Updating Microsoft Exchange to a newer cumulative update (CU) is something many admins have been doing frequently over the last few weeks because of the major hack on Exchange 2016 and Exchange 2019 uncovered in March. Cumulative updates, for those new to Exchange, contain the previous list of fixes and updates and also new ones. Cumulative updates are basically full versions of Exchange. If you are running Exchange 2016 or Exchange 2019 and you have Symantec antivirus on the server, you need to take note of a feature in Symantec that seems to block the cumulative update from either copying, installing, or downloading. The feature I am referring to is called “Intrusion Prevention,” also known as IPS. While IPS is great for blocking ransomware attempts or other malware, it seems to perceive that Microsoft ISO files have invalid signatures and simply won’t allow you to do anything with the file. This means you cannot even mount it to run the upgrade or installation on an Exchange Server.
Updating Exchange with Symantec antivirus
How do you update an Exchange server with this issue?

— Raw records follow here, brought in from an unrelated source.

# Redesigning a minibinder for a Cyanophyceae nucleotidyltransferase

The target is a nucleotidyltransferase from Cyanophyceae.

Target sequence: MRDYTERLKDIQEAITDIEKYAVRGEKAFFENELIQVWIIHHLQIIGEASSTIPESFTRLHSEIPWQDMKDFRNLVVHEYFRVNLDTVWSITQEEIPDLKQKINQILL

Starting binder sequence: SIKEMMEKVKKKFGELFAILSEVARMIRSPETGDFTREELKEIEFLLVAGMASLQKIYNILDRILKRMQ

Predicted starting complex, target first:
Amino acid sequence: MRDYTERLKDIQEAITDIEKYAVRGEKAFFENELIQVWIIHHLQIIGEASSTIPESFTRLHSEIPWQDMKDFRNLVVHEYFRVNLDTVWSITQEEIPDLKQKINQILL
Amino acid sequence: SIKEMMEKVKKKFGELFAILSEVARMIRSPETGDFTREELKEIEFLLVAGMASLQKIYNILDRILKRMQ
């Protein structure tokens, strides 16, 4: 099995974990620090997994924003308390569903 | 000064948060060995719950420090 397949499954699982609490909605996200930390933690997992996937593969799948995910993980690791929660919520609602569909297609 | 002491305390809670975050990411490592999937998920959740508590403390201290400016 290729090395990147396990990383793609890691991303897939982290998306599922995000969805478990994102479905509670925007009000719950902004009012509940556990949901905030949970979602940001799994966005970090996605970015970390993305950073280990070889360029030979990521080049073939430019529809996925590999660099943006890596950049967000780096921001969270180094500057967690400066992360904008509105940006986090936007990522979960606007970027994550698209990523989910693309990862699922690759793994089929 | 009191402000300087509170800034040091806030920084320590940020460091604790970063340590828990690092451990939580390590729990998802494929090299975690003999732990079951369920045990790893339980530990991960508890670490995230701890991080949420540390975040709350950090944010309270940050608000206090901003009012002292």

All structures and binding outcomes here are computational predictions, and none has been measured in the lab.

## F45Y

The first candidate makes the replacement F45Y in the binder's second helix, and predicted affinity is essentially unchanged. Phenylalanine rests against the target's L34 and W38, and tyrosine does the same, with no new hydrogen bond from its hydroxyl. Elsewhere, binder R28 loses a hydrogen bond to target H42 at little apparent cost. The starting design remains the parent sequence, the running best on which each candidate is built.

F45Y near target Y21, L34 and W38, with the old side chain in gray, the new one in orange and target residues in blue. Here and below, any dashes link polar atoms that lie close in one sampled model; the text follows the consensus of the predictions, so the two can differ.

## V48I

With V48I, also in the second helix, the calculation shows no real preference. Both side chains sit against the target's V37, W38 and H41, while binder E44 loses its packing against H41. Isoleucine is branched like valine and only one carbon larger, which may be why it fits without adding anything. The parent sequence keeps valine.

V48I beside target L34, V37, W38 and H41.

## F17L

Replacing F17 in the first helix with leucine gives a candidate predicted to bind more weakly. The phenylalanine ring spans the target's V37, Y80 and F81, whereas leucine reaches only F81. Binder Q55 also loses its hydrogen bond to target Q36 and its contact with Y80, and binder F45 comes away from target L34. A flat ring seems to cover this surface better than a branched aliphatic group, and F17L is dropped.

I spent a few hours troubleshooting and found that by uninstalling that option only and leaving the rest of Symantec intact, you can download, copy, and mount the Exchange 2016 or Exchange 2019 ISO without issues. The network speed copy also drastically improves from a few KB to 400MB/sec, depending on how fast your backend infrastructure is. I have found that when you remove this component, your copy should return, but you need to reboot. Even though it does not prompt you to reboot, Exchange will tell you there is a pending reboot from a previous installation.

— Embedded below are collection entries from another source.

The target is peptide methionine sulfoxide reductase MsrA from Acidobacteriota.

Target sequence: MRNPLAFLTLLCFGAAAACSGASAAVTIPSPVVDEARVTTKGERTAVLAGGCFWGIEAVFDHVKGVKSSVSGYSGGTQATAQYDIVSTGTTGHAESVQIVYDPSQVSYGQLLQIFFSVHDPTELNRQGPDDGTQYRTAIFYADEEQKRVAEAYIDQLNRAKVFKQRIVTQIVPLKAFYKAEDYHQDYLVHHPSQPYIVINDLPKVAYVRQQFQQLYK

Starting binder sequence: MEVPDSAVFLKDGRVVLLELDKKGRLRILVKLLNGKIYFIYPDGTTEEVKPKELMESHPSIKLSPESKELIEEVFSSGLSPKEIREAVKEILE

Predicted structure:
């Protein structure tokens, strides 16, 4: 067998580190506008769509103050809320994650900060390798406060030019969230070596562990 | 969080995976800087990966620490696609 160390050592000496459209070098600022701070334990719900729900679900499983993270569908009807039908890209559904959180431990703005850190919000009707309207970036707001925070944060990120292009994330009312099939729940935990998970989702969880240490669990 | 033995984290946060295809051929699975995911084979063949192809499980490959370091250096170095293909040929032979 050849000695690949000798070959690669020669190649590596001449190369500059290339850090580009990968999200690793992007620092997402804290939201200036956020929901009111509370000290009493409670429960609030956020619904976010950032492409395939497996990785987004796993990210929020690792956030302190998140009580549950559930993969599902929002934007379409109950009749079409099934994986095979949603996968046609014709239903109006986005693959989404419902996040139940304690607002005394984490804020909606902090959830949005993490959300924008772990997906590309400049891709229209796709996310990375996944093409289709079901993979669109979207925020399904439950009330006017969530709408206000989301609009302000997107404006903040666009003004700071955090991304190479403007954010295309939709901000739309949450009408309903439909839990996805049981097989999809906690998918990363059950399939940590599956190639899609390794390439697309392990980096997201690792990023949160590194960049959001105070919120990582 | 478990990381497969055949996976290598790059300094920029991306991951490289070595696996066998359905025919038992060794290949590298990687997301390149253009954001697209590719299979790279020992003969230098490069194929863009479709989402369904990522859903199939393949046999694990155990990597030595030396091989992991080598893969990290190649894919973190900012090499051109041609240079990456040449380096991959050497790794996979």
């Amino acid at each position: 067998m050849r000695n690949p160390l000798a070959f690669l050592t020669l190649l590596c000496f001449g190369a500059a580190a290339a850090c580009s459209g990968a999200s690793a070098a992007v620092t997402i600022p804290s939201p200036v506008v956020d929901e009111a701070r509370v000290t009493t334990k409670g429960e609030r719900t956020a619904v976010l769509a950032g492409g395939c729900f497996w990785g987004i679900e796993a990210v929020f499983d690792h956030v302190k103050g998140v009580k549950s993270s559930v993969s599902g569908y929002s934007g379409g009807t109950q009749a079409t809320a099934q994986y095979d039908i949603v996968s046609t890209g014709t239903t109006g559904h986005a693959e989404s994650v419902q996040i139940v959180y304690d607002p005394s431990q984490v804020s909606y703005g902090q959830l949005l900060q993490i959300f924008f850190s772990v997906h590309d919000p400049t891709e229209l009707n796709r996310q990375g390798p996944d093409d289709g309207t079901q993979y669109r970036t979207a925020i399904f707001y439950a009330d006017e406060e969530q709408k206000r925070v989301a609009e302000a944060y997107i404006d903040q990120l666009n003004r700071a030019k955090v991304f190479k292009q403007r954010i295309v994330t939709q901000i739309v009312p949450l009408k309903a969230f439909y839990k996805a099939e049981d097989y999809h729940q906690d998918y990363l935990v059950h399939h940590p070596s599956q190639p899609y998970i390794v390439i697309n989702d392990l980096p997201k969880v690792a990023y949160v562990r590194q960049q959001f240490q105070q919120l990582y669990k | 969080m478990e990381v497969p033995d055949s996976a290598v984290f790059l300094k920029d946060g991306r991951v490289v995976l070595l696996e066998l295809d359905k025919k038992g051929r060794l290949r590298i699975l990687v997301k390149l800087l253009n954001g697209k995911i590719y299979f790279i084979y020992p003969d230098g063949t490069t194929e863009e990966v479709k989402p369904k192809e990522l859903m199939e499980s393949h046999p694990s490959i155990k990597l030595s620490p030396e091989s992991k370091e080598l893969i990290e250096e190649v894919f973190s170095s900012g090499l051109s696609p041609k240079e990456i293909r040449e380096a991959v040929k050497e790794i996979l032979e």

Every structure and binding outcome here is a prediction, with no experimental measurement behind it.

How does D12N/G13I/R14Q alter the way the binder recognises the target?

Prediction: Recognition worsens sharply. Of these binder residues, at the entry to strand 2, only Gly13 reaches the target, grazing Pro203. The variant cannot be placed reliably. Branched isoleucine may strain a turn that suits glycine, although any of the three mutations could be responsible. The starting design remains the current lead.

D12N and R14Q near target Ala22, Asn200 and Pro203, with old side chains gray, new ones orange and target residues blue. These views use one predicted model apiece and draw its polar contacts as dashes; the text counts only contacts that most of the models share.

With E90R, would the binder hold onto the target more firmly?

If you head over to Programs and Features in the control panel, make sure you only click on Symantec, so you get the additional menu — if you double-click it, you basically uninstall Symantec. Click on the change button on the top, and you will get to the Symantec install wizard. When you get to the section where the core files are, you need to expand “Network and Host Exploit Mitigation” and then click the drop-down arrow next to “Intrusion Prevention” and select the option “Entire feature will be unavailable,” as you can see below:
Click next and then follow the prompts to continue with the uninstallation of that feature. The process takes a few minutes to complete. Once you click Finish, you will see a popup from Symantec that the networking has been restored. By this time, you should be able to copy the Exchange 2016 and Exchange 2019 CU and CU security updates across the network. We will not dive into an Exchange 2016 or 2019 installation, but you can now mount your ISO file, launch an elevated command prompt, and either run the upgrade or perform a new installation.

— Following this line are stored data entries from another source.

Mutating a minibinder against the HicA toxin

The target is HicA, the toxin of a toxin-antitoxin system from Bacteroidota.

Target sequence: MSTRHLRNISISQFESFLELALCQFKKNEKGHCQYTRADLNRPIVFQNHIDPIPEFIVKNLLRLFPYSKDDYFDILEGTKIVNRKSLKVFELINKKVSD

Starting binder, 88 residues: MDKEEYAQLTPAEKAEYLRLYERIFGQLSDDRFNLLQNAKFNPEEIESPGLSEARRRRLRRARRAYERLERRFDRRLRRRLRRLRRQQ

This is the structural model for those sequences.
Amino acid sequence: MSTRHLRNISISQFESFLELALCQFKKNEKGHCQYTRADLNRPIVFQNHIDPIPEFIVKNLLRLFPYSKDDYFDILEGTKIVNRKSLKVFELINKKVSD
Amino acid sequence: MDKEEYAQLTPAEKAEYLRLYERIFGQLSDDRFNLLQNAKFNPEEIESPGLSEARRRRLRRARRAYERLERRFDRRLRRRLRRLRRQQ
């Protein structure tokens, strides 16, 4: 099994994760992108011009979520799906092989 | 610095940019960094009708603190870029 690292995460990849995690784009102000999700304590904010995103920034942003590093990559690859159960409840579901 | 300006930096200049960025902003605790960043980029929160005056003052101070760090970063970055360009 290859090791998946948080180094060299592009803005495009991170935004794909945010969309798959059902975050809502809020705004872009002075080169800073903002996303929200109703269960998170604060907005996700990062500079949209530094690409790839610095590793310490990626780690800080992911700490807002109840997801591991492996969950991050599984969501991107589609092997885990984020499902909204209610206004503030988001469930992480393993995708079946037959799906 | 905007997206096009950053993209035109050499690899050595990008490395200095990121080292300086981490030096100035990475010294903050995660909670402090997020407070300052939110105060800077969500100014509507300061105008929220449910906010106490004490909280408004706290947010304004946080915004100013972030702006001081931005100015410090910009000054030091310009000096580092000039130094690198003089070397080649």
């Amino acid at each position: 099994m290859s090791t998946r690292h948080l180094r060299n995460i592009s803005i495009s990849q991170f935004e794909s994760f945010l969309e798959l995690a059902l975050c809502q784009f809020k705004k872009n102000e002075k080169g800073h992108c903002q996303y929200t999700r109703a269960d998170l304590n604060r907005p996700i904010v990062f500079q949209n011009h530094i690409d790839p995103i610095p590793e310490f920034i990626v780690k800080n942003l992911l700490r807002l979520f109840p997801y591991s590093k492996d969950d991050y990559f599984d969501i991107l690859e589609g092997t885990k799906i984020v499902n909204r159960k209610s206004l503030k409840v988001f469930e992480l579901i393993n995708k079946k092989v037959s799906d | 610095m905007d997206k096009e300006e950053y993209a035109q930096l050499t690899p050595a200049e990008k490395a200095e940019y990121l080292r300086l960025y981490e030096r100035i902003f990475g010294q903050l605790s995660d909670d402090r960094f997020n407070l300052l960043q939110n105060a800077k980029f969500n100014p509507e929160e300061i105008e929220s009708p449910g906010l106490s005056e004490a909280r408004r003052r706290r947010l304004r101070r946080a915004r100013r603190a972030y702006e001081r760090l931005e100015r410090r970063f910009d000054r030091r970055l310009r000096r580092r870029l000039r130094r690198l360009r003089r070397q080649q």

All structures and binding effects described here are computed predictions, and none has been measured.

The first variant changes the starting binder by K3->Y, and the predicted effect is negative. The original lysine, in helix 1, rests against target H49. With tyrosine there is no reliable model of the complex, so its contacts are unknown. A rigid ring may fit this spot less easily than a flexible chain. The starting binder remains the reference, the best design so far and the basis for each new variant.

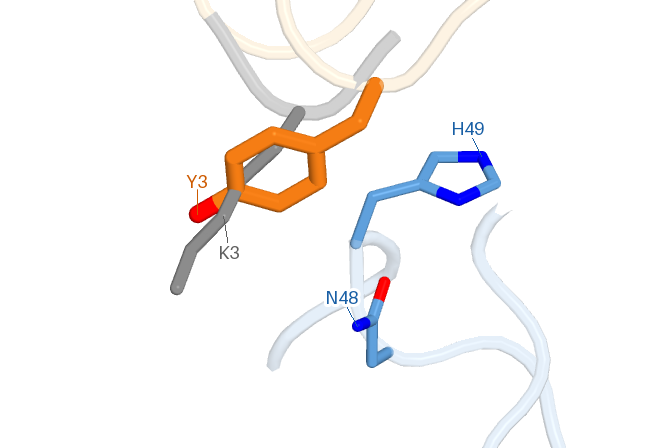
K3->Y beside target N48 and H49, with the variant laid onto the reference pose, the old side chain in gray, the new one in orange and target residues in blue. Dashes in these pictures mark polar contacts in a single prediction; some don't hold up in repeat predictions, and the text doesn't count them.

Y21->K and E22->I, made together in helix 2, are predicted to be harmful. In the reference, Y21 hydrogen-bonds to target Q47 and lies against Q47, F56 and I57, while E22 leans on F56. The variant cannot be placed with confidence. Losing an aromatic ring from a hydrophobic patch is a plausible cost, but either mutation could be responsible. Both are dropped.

You still have antivirus protection on the server while you perform the install. Once you are done with the cumulative update and security update for that CU, you can come back and turn that feature back on. Once the install completes, simply reboot the server, and IPS protection will be active again. Similarly, ESET mail security version 7.2 for Exchange 2016 or Exchange 2019 displayed the exact symptoms. The only way to fix that was to downgrade to version 7.1. But now that version 7.3 is out, upgrade ESET.
Passing the blame
Both vendors blame Microsoft, even though it appears that it’s their products causing the issue. Nevertheless, we have a workaround. With IPS disabled on your Exchange Server, if you are running Symantec or on ESET V7.2, you may notice strange errors in the event logs like the Exchange Servers constantly losing access to the domain controllers and cycling through them often. Your logs are full of warnings and errors because OWA has to keep restarting along with EWS. Then you get all the ASP.NET errors. A reboot fixes that for a few minutes before it all returns. Here is an example of this:
Intrusion Prevention causes these errors, and you may be wondering, “Why have I not whitelisted Exchange?” Well, I have whitelisted all the folder paths and processes, but IPS does not seem to look at it. IPS also does not write a signature to the event logs on the antivirus product, so you cannot grab a hash and whitelist it. If you reach out to the vendor and ask them to provide you with the hashes as Exchange should have the same for each version, they advise they cannot give it to you because it is not in the logs, and you need to open a call with Microsoft. You can see this becomes a ping-pong match.
Take this a step further: If you have IPS enabled, you cannot reseed a database copy on Exchange. It simply closes the connection after five minutes and hangs. The moment you disable IPS, you can reseed your Exchange database without error. Once the reseed has completed, the DAG runs fine, which does not make sense as it is still pulling/pushing log files over the network.
While I do not have an answer about the IPS whitelisting, I can tell you if you need to disable IPS temporarily to ensure that your systems run smoothly, you can. Just remember you do not have Intrusion Prevention protection enabled, but at least you have AV on the server and don’t end up with corruption.